Essen. Tänzer kommen sich nicht nur beim Pas de deux nah. Ballettchef Ben Van Cauwenbergh über die Hürden, in Corona-Zeiten einen Spielplan zu erstellen
Corona und die notwendigen Abstands- und Hygieneregeln machen es dem Ballettintendanten schwer, einen attraktiven und sicheren Spielplan im Aalto-Theater auf die Beine zu stellen. „Tanz ist eine physische Kunst. Man fasst sich an - nicht nur beim Pas de deux. Ein klassisches Ballett kann nicht aufgeführt werden“, sagt Ben Van Cauwenbergh. Aber das Publikum soll nicht leer ausgehen. Drei Extrakte aus bekannten Produktionen und ein dreiteiliger Abend sind bis Dezember zu sehen.
„Die Show muss weitergehen“ ist eine Kampfansage. Ben Van Cauwenbergh und seine 30-köpfige Compagnie wollen sich nicht von einem Virus unterkriegen lassen. „The show must go on“ hatte unlängst Premiere. Ein halbes Jahr standen Solistin Adeline Pastor und ihre Mitstreiter nicht auf der Bühne und zeigen nun ein Training mit Maske auf der Bühne und dass jeder Sprung, jede Hebung, jede Pirouette sitzt. Aufwärmphase für das, was kommt.

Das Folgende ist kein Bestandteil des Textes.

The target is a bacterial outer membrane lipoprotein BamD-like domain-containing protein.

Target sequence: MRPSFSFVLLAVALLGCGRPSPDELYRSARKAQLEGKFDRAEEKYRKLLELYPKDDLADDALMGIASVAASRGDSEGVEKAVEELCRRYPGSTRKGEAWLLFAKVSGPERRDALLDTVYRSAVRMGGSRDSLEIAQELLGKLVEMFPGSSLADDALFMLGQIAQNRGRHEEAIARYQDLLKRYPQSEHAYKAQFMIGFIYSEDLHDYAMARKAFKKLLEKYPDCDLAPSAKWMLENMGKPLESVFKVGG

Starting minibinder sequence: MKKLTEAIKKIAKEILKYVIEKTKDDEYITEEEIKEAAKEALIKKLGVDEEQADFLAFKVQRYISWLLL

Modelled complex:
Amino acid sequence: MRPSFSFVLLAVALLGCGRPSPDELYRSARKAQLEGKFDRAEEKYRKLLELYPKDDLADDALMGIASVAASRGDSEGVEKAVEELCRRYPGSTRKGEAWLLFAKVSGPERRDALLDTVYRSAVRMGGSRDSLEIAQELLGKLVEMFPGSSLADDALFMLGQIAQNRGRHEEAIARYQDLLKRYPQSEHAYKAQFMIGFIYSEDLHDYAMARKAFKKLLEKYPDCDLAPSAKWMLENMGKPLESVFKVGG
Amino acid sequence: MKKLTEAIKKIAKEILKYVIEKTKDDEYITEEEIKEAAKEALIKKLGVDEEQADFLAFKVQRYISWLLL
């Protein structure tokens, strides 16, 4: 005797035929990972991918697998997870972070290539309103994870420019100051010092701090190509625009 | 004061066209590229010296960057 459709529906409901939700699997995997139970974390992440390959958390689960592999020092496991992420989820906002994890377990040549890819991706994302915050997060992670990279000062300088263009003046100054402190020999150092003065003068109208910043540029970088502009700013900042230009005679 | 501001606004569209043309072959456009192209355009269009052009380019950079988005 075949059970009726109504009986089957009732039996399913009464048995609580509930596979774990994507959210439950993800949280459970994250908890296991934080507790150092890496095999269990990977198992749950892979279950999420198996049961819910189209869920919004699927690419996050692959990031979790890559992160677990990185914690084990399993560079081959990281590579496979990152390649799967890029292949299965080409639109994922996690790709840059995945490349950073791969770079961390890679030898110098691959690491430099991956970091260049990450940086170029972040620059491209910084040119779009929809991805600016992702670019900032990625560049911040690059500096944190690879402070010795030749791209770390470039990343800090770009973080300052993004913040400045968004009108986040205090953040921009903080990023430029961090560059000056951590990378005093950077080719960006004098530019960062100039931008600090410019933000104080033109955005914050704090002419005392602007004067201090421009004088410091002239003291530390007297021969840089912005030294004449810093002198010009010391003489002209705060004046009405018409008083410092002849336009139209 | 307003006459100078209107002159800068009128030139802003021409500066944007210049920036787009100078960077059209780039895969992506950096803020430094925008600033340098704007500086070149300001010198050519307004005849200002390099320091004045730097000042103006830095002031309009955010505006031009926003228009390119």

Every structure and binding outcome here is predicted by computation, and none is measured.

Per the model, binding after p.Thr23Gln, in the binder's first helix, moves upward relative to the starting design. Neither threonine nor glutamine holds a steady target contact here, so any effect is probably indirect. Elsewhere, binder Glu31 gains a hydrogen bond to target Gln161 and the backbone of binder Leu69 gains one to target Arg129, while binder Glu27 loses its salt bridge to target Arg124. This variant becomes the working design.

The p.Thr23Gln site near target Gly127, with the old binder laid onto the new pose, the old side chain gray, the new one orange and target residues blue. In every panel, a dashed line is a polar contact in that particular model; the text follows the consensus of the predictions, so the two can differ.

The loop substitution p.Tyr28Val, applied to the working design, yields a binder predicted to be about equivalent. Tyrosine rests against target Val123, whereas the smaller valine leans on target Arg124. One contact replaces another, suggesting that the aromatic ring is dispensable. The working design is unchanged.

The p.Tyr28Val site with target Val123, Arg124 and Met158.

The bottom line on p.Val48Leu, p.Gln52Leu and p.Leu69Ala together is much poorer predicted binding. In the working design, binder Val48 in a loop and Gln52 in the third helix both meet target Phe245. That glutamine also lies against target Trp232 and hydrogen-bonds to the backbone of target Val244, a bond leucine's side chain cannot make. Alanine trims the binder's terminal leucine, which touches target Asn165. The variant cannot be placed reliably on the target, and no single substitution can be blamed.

Stehende Ovationen für „The show must go on“
Gleichmäßig über den ausverkauften Raum verteilt sitzen 235 statt 1125 Zuschauer im Aalto-Theater und verfolgen den ersten Ballettabend. Viel Bekanntes ist dabei wie Alexander Ekmans modernes „Tuplet“, das „Weißer Schwan-Pas de deux“ aus „Schwanensee“, „Break free“ aus „Tanzhommage an Queen“ oder „Natalie“ aus „La vie en rose“. Privat zusammenlebende Paare machen es möglich.

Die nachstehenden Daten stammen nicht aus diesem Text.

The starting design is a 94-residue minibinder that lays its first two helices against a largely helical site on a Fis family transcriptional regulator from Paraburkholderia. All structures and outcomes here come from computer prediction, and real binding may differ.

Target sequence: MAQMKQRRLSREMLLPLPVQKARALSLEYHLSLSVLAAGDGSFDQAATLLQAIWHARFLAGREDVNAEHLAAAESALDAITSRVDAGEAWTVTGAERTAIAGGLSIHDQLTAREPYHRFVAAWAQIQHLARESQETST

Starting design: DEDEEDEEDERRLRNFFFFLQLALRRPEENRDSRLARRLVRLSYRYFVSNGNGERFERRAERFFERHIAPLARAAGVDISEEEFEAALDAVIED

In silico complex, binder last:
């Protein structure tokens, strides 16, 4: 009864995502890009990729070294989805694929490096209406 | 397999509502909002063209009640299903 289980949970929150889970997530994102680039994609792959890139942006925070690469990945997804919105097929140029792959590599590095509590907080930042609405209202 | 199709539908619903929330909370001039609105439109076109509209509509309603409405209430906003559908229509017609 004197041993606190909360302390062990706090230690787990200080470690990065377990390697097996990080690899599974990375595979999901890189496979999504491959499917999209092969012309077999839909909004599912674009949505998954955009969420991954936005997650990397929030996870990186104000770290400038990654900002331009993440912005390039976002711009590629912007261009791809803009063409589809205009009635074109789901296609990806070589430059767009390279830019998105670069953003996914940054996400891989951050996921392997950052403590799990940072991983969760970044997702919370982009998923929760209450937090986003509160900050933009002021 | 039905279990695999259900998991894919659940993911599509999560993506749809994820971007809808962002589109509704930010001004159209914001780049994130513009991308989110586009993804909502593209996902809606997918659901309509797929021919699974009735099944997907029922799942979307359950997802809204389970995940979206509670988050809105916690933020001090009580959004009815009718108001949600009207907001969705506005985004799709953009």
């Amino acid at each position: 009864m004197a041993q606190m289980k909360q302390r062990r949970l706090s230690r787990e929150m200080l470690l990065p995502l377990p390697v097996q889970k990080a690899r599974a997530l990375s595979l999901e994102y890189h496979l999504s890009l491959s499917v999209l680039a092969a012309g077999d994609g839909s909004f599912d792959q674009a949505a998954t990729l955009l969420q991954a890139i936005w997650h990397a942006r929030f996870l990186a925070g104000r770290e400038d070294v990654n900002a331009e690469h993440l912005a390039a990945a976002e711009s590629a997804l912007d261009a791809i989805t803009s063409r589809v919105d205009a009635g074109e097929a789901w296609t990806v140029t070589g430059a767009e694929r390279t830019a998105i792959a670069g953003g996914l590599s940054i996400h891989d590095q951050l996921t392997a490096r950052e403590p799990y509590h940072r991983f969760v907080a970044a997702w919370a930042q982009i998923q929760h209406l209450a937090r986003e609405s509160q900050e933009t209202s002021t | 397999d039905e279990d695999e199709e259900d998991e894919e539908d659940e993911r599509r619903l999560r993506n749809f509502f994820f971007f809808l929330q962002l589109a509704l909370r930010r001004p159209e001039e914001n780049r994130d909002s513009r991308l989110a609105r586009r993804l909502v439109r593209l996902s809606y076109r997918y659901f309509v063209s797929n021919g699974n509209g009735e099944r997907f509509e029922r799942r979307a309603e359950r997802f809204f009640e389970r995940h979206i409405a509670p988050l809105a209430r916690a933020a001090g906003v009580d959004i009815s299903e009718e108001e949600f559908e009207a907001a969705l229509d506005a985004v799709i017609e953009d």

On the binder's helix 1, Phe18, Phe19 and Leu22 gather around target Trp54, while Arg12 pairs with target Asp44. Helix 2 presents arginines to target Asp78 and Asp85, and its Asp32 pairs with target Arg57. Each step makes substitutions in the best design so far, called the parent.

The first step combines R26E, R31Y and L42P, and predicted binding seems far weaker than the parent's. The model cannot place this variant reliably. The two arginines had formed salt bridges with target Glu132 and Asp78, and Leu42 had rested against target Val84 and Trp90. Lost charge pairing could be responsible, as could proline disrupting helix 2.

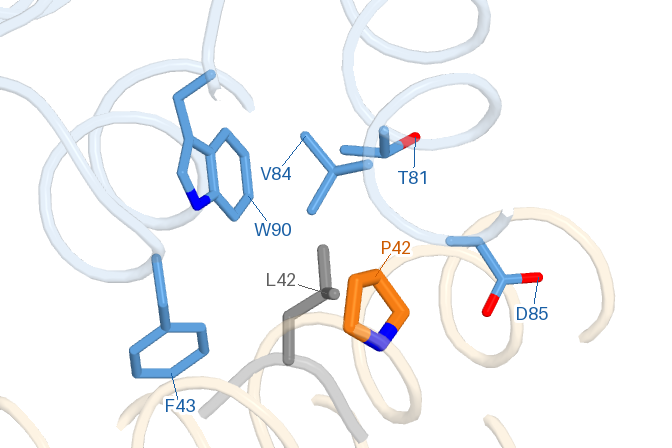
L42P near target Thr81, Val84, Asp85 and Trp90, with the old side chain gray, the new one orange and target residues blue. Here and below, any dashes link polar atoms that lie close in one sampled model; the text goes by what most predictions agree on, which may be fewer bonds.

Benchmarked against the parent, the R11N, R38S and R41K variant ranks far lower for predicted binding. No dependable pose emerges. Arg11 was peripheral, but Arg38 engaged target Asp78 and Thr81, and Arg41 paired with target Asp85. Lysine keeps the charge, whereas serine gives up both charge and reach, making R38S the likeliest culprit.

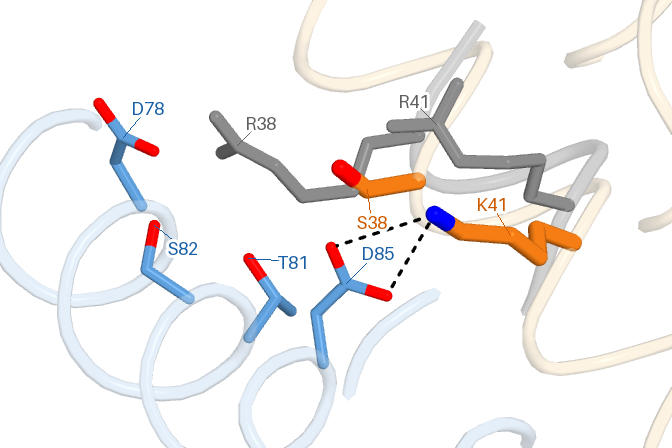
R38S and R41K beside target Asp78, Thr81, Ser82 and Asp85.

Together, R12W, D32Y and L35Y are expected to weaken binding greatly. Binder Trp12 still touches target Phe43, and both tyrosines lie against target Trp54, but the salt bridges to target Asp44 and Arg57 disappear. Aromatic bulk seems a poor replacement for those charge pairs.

Auch Neues hat Ben Van Cauwenbergh einfließen lassen. So „Der sterbende Schwan“ mit einer ausdrucksstarken Mika Yoneyama in einer Choreografie von Michel Fokine. Dazu setzt er ein Duo oder Trio ein mit Violine (Florian Geldsetzer), Violoncello (Ulrich Mohr)und Klavier (Boris Gurvenich) bei ausgesuchten Nummern. Die Zuschauer sind begeistert. Es gibt stehende Ovationen für ein Ensemble, das sich was traut.

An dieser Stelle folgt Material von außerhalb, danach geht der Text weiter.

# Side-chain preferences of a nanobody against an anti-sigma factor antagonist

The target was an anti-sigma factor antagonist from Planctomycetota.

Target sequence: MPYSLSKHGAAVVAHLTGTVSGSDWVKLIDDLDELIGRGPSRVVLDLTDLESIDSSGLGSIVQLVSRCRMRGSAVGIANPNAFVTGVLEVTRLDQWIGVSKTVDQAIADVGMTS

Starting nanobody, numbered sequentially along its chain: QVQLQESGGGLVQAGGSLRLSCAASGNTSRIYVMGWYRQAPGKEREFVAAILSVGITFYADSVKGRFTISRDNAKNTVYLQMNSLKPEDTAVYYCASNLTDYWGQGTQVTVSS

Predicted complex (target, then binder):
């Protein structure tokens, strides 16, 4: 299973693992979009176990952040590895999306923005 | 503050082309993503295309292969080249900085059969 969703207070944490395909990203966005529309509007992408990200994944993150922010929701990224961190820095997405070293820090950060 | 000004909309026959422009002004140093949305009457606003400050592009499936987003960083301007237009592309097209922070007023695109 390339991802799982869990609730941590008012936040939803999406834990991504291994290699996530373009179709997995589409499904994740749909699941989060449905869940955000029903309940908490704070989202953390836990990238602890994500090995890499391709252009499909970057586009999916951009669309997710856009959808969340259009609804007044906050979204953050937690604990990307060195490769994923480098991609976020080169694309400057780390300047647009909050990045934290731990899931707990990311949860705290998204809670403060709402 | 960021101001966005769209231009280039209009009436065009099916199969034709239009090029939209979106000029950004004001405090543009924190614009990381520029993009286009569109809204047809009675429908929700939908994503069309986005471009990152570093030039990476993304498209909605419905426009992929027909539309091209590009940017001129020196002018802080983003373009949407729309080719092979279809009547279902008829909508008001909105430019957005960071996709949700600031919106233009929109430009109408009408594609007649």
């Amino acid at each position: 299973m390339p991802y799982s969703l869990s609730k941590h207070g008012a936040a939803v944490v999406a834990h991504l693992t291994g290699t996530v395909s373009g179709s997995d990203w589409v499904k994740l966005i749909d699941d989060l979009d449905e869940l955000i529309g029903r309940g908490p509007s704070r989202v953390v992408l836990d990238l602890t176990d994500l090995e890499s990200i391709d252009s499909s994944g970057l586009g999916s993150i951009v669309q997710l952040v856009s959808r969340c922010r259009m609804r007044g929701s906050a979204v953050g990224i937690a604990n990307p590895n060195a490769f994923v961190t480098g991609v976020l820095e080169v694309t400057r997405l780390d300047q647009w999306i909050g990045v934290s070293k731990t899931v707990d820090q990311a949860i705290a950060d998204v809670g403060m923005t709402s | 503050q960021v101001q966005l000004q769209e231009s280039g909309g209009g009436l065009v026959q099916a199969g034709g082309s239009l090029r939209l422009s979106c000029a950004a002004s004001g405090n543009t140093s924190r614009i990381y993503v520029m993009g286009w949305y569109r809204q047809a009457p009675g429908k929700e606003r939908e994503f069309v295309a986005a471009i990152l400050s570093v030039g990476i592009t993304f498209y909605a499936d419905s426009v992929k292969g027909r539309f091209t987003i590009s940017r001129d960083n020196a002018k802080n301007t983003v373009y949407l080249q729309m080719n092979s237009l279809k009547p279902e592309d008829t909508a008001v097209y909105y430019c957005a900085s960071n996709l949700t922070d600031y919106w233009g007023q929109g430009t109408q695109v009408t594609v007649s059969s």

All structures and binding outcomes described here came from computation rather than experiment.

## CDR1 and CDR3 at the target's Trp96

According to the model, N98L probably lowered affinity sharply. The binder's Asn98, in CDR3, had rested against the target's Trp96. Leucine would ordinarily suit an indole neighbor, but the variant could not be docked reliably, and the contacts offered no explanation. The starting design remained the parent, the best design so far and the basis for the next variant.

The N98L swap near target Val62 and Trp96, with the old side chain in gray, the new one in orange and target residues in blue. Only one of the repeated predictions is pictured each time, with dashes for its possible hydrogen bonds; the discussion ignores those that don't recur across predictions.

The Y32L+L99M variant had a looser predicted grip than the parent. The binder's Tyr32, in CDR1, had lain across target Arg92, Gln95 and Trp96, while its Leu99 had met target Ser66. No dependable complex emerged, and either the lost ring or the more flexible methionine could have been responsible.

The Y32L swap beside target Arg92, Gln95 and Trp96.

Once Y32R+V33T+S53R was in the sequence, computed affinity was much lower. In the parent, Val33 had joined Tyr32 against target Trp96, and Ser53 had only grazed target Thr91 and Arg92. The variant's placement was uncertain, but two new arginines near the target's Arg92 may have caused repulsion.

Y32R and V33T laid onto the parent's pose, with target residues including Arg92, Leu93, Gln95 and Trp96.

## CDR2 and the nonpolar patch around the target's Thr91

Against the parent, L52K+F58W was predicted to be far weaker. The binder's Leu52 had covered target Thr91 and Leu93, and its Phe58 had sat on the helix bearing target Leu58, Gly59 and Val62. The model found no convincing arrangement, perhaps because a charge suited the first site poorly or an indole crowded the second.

„Der Widerspenstigen Zähmung“ ist nicht umzusetzen
„Wir sind so froh, dass wir auftreten dürfen. Ohne Publikum sind wir nichts. Notfalls tanzen wir mit Maske“, meint der Ballettchef. Er ist erleichtert, dass der erste Abend so gut aufgenommen wurde. „Schön ist es nicht, mit Maske zu tanzen. Aber wenn es choreografisch nicht zu schwierig ist, kann man sich daran gewöhnen.“
Was bei „Tanzhommage an Queen“ möglich erscheint, ist bei „Der Widerspenstigen Zähmung“, die für diese Saison geplant war, undenkbar. „Das Stück darf keine Pause haben. Die Masseneinsätze sind zu anstrengend. Es gibt zu viele Pas de deux mit Solisten und damit zu viel Schweiß und Berührung“, erklärt Van Cauwenbergh. „Ich hoffe, dass wir ,Schwanensee’ wieder auf die Reihe kriegen. ,Der Nussknacker’ ist schon wegen der mitwirkenden Kinder ausgeschlossen.“
Die Kindernummern mussten gestrichen werden
Bei dem gekürzten Abend „Eine kleine Tanzhommage“ wurden die Kindernummern gestrichen, die Männer-Pas de deux, „Seaside Rendezvous“ und „Radio Gaga“. „Der Gesamteindruck bleibt noch gut erhalten“, verspricht Van Cauwenbergh.
„Keep moving“ ist ein moderner dreiteiliger Abend aus dem eigenen Haus. Tänzer und Ballettmeister Armen Hakobyan hat für Stuttgart ein Stück kreiert und für Essen weiterentwickelt. In „Many a moon“ geht es um Zeit, die messbare, die gefühlte und die außer Kraft gesetzte, zum Beispiel in der Liebe. Das Tänzerpaar Denis Untila und Michelle Yamamoto („Othello“) spürt in „On the nature of daylight“ dem Ende einer Liebe nach. Und Ben Van Cauwenbergh bringt in „Heimspiel“ einen handfesten Ehekrach auf die Bühne.
Beenden will er dieses herausfordernde Jahr aber versöhnlich und fröhlich. Seine Mixtur für eine etwas andere Ballettgala heißt „Tütü mit Schuss“. Er präsentiert Klassisches und Zeitgenössisches gewürzt mit etwas Spaß.